DESCRIPTION OF THE TASK = Determine the number of lines in the listing below in which the word "gray" is present, and state it without comment.

EXERCISE MATERIAL =
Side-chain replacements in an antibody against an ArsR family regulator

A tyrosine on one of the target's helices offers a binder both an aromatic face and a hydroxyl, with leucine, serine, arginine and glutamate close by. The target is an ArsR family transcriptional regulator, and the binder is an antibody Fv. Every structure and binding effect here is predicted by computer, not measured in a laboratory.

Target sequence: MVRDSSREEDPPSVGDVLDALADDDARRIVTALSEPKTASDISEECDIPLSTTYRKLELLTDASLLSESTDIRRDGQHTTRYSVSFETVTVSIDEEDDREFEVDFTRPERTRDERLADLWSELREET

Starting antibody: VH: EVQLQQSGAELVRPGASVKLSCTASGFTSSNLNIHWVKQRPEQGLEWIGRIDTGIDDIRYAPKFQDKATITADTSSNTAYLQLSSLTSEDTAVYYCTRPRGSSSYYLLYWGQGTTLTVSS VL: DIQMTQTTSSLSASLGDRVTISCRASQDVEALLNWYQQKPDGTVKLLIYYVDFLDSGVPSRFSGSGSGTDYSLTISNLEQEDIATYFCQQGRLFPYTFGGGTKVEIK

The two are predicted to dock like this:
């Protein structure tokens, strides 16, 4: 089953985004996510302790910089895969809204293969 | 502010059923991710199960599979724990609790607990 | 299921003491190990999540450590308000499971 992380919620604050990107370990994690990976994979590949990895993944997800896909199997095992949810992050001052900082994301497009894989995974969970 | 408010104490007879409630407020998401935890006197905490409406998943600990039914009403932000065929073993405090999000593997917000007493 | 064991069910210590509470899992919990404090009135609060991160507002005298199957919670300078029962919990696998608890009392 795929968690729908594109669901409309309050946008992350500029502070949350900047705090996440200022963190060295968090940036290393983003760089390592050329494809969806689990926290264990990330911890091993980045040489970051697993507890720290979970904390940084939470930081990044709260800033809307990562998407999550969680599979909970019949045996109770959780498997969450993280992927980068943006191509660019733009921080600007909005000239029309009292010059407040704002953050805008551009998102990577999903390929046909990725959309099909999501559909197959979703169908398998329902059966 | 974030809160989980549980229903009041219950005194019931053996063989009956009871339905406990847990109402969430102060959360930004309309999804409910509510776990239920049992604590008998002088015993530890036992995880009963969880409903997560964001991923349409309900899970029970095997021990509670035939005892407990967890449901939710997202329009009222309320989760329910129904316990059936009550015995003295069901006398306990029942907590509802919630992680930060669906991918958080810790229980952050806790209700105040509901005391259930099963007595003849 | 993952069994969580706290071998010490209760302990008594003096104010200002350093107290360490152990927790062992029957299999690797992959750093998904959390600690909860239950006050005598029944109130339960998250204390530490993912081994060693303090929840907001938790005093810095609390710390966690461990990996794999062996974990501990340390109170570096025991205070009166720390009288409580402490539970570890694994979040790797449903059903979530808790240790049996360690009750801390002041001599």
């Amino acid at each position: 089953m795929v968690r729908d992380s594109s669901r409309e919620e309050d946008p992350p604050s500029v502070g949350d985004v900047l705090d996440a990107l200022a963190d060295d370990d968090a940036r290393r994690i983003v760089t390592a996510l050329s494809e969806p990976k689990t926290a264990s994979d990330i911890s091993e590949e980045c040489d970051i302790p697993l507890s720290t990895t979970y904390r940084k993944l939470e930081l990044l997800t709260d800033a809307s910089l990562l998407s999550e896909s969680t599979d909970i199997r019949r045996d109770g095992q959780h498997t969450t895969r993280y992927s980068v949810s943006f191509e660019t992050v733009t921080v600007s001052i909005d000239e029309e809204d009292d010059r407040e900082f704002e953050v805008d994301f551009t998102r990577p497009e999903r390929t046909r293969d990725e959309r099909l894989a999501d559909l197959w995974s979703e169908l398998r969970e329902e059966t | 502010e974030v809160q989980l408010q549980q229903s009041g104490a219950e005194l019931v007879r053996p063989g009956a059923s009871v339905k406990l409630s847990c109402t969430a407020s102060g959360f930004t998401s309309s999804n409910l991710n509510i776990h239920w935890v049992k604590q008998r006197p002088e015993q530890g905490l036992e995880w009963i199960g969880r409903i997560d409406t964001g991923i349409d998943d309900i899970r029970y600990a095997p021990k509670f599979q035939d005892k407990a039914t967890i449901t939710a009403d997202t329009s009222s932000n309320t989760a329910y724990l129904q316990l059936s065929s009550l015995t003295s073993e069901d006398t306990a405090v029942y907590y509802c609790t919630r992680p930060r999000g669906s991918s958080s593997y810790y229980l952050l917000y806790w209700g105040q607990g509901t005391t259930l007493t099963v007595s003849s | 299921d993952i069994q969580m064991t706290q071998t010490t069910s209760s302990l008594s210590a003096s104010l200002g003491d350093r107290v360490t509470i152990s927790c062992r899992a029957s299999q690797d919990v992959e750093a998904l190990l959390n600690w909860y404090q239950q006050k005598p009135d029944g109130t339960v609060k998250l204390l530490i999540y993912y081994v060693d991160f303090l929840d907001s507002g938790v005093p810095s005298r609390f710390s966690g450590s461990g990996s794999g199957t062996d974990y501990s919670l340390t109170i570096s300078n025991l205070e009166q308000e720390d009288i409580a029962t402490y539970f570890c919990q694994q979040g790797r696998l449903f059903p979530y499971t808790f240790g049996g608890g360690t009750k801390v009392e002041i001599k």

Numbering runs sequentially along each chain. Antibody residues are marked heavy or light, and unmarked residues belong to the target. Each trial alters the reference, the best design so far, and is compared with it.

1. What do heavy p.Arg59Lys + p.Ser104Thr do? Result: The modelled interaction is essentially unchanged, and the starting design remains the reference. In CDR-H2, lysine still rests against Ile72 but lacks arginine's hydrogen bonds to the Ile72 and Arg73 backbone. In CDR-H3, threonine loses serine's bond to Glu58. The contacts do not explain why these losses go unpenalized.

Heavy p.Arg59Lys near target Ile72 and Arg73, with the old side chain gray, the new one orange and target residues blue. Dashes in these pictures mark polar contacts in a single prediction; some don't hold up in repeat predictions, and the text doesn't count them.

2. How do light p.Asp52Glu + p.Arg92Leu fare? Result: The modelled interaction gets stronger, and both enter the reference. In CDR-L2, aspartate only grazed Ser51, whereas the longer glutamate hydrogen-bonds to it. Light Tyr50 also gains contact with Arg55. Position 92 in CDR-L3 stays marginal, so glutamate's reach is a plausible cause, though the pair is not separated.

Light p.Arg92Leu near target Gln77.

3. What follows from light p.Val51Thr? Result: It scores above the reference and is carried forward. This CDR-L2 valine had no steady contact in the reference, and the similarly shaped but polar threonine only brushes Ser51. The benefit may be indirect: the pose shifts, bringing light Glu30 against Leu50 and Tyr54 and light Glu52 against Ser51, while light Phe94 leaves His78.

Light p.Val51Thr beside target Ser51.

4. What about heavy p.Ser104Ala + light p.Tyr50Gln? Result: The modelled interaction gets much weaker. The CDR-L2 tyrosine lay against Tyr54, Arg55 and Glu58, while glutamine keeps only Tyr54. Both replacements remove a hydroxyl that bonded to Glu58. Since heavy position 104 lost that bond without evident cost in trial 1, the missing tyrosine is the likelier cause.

--

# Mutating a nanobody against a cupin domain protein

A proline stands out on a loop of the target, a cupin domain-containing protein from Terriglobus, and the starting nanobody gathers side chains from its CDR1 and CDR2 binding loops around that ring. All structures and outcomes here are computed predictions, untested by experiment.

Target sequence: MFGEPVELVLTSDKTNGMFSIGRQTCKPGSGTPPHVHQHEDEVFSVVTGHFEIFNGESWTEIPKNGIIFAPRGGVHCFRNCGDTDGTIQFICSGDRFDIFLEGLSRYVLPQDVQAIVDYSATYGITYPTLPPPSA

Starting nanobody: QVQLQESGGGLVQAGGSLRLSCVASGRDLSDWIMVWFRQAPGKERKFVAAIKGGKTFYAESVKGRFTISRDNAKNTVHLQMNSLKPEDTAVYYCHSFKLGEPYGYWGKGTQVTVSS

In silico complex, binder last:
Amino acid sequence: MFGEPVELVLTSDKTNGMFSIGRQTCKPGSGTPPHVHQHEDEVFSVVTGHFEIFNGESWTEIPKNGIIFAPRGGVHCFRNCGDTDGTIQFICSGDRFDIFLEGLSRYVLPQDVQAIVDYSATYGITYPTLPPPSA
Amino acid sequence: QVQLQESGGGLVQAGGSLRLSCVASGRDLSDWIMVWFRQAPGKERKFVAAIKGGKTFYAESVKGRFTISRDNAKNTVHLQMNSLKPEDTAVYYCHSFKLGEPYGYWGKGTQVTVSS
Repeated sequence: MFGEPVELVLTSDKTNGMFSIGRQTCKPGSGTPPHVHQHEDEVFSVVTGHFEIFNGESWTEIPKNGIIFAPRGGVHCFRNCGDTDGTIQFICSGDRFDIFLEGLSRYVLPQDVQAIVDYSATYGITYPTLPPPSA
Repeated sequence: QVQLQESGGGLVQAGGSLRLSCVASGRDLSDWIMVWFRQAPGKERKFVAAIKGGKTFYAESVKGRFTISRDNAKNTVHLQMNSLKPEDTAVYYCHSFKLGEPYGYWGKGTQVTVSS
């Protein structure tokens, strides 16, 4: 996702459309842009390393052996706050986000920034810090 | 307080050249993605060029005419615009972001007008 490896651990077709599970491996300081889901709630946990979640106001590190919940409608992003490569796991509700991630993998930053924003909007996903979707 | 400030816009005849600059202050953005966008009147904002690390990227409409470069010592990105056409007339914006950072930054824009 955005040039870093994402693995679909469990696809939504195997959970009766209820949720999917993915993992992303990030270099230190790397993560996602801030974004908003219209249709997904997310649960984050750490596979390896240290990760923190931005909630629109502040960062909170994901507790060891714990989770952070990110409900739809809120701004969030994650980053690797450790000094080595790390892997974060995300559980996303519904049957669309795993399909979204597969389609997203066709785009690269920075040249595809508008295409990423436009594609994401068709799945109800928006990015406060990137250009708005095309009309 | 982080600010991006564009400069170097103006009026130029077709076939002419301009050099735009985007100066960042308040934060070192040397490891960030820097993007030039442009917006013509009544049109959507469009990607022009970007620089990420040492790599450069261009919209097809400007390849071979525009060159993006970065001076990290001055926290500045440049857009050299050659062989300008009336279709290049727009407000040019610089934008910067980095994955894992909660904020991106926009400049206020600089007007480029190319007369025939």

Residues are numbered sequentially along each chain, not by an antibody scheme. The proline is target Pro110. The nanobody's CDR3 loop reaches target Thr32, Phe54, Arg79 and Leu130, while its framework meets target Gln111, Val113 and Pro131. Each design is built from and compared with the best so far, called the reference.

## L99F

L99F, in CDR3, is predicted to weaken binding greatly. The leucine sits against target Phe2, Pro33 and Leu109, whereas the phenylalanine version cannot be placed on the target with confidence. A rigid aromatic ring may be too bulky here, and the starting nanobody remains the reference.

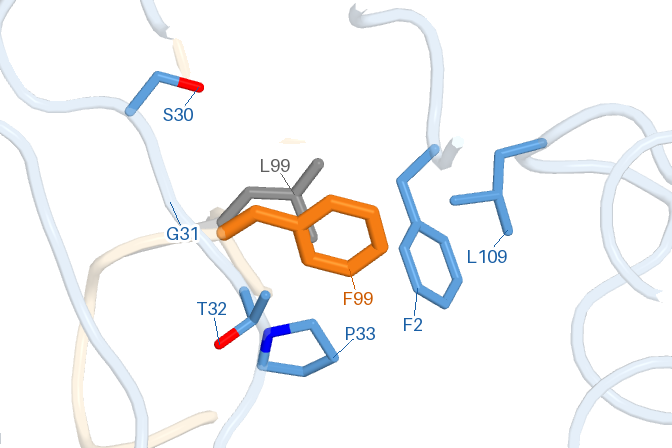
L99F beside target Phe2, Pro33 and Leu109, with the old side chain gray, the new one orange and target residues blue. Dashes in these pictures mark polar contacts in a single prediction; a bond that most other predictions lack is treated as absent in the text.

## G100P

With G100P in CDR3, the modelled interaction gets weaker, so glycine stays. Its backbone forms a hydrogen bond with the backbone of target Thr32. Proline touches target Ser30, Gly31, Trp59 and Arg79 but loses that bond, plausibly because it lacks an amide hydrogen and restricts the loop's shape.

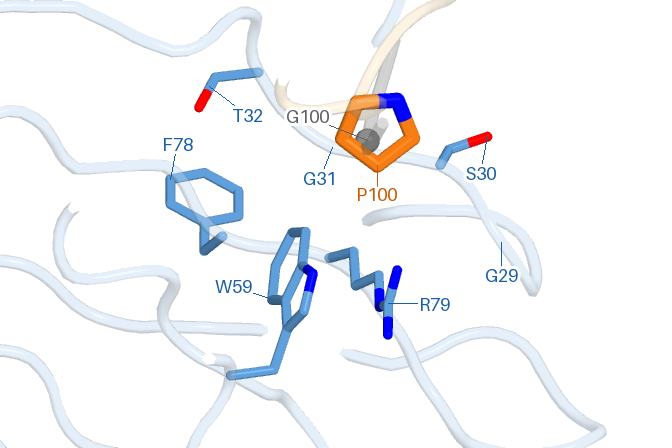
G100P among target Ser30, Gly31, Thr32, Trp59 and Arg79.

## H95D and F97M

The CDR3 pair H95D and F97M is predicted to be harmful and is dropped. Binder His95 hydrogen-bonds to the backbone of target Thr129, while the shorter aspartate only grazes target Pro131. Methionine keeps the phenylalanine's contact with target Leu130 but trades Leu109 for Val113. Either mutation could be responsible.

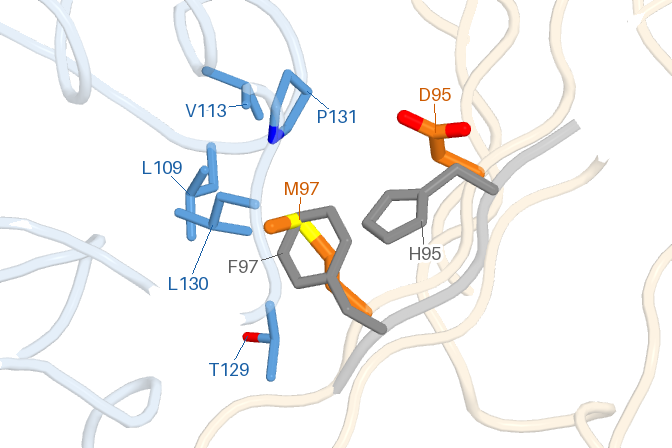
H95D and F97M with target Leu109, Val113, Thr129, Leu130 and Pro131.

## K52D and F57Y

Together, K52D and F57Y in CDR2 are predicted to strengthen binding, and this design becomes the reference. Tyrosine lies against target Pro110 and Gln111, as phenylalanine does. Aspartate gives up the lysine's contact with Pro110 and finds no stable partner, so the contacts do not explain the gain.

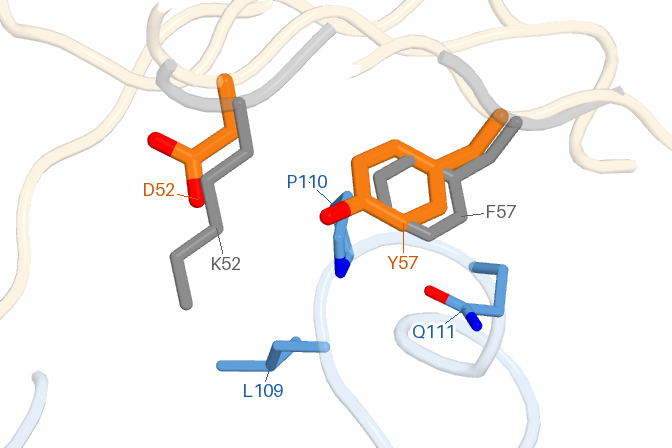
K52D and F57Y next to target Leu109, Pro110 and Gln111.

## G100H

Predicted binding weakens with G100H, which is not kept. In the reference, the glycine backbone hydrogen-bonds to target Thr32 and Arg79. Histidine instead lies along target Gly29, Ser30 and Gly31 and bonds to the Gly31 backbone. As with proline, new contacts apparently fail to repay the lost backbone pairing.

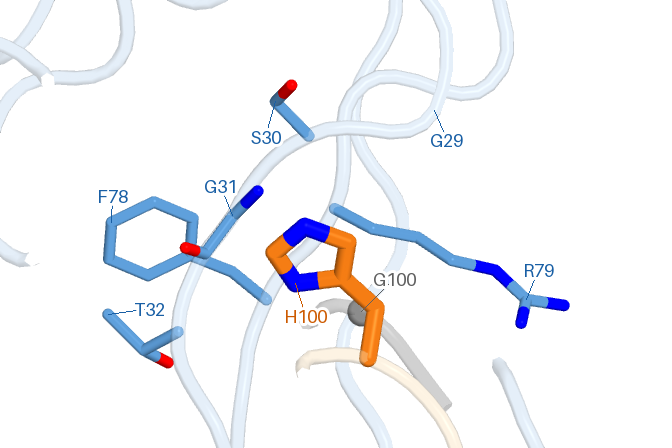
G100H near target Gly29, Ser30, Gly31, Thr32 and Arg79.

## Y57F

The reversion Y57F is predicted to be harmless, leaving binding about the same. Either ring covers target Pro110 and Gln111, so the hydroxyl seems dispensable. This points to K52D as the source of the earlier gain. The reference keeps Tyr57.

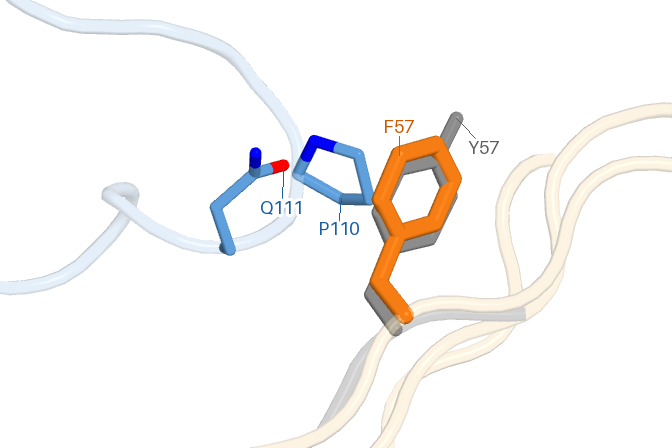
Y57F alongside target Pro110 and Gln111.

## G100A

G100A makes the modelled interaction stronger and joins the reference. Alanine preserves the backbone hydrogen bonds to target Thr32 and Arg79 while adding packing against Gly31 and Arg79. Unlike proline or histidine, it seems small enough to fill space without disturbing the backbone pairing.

RESULT = 2